Centrifugation Phase

A centrifuge uses centrifugal force to separate phases of suspensions by different densities. It is most frequently used in processing blood to derive plasma or serum fractions. Urine and other body fluids may be centrifuged to concentrate particulate matter as sediment to be examined and to minimize interference with other determinations from the same material. Conditions for centrifugation should specify both the time and the centrifugal force. In selecting a centrifuge, one should look for the highest possible centrifugal force and not the rotational speed. The RCF in g units—that is, multiples of the gravitational force—may be calculated by using the following formula:

RCF=1.118×10−5×r×(rpm)2

where 1.118 × 10⁻⁵ is a constant; r is the radius, expressed in centimeters, between the axis of rotation and the center of the centrifuge tube; and rpm is the speed in revolutions per minute. The RCF can also be obtained from a nomogram that gives the RCF without the need to calculate it from the previous formula.
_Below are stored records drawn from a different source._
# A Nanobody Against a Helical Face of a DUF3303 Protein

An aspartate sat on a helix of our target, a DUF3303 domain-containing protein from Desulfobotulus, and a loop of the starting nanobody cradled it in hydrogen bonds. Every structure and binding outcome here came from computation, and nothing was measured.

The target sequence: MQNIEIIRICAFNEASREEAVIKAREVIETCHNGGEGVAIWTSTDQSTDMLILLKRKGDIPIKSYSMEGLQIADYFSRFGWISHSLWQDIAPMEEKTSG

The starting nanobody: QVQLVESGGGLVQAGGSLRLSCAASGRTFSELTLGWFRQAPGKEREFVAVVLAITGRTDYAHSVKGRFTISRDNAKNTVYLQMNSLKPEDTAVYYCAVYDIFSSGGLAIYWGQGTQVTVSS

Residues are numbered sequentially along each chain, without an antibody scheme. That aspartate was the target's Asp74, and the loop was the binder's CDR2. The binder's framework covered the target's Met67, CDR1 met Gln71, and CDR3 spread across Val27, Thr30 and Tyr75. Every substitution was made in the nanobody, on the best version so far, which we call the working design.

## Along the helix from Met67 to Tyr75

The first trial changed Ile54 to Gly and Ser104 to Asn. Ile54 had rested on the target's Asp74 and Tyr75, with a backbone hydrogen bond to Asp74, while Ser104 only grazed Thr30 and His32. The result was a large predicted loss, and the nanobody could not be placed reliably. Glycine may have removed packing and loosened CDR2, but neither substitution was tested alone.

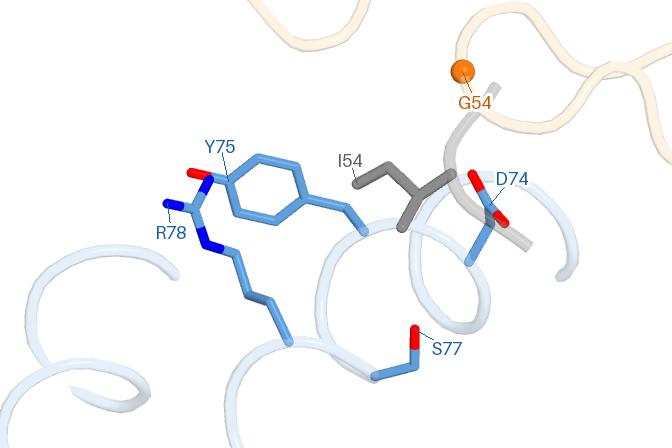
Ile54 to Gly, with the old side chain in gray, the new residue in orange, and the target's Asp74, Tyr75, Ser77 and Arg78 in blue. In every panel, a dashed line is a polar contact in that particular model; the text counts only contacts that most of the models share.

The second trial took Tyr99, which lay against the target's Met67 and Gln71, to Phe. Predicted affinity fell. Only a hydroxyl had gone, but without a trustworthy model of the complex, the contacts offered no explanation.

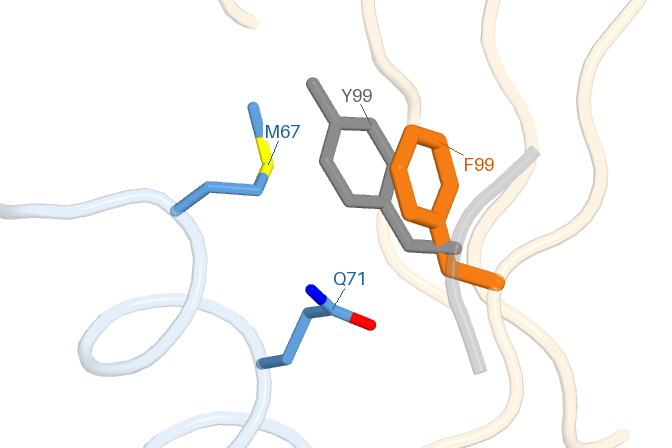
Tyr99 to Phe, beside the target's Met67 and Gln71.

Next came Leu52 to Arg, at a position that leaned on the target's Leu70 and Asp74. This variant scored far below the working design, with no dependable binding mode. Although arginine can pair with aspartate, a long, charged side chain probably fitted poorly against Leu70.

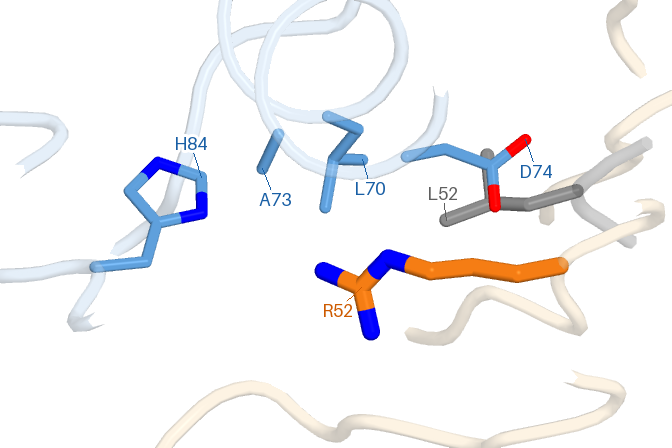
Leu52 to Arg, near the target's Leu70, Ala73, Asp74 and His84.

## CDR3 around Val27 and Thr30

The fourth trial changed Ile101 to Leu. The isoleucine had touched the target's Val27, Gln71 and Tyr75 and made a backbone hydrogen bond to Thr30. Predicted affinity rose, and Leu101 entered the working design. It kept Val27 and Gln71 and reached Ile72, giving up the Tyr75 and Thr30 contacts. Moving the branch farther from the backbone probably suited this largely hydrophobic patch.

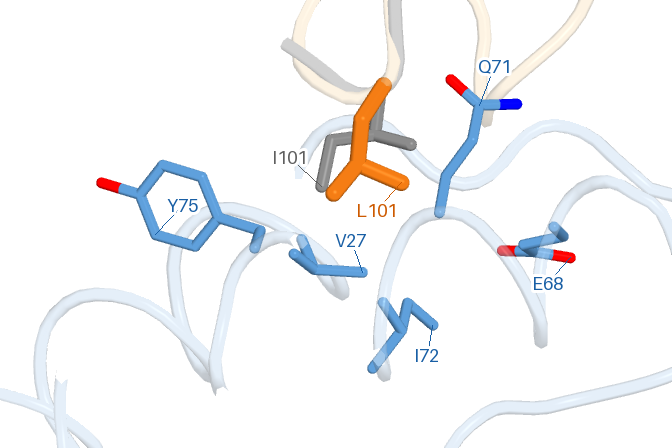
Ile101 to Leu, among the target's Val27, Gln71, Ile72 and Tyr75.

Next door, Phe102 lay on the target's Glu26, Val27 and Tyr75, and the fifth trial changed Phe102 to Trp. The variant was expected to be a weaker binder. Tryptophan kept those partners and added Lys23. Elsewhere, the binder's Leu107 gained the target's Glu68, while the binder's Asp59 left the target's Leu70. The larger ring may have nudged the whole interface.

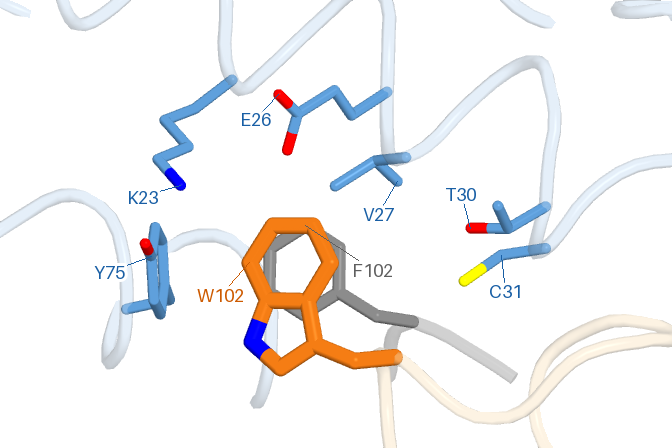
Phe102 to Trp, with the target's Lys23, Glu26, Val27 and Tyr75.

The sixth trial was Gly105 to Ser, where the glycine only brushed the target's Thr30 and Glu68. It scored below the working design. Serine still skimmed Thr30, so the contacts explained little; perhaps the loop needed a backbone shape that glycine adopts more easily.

Several principles must be observed to avoid damage to the centrifuge, or the specimen, and danger to personnel. Tubes, carriers, or shields of equal weight, shape, and size should be placed in opposing positions in the centrifuge head to achieve appropriate balance. Tubes must be balanced across the center of rotation, and each bucket must be balanced with respect to its pivotal axis (Seamonds & Elizabeth, 2001). Specimens must be placed with regard for a geometrically symmetrical arrangement, using water-filled tubes to attain balance.

Recentrifugation of gel separator tubes has been associated with pseudohyperkalemia. One study demonstrated that after initial centrifugation, a new serum layer develops under the gel within the cellular layer. During storage, potassium leaks from the cellular layer into the new serum layer, creating hyperkalemia in this layer. When the tube is recentrifuged, the new serum layer will move above the gel layer and cause a pseudohyperkalemia in the serum for analysis. The same authors also demonstrated that a pseudonormokalemia in patients with true hypokalemia may be erroneously reported after recentrifugation (Hira et al, 2001; 2004).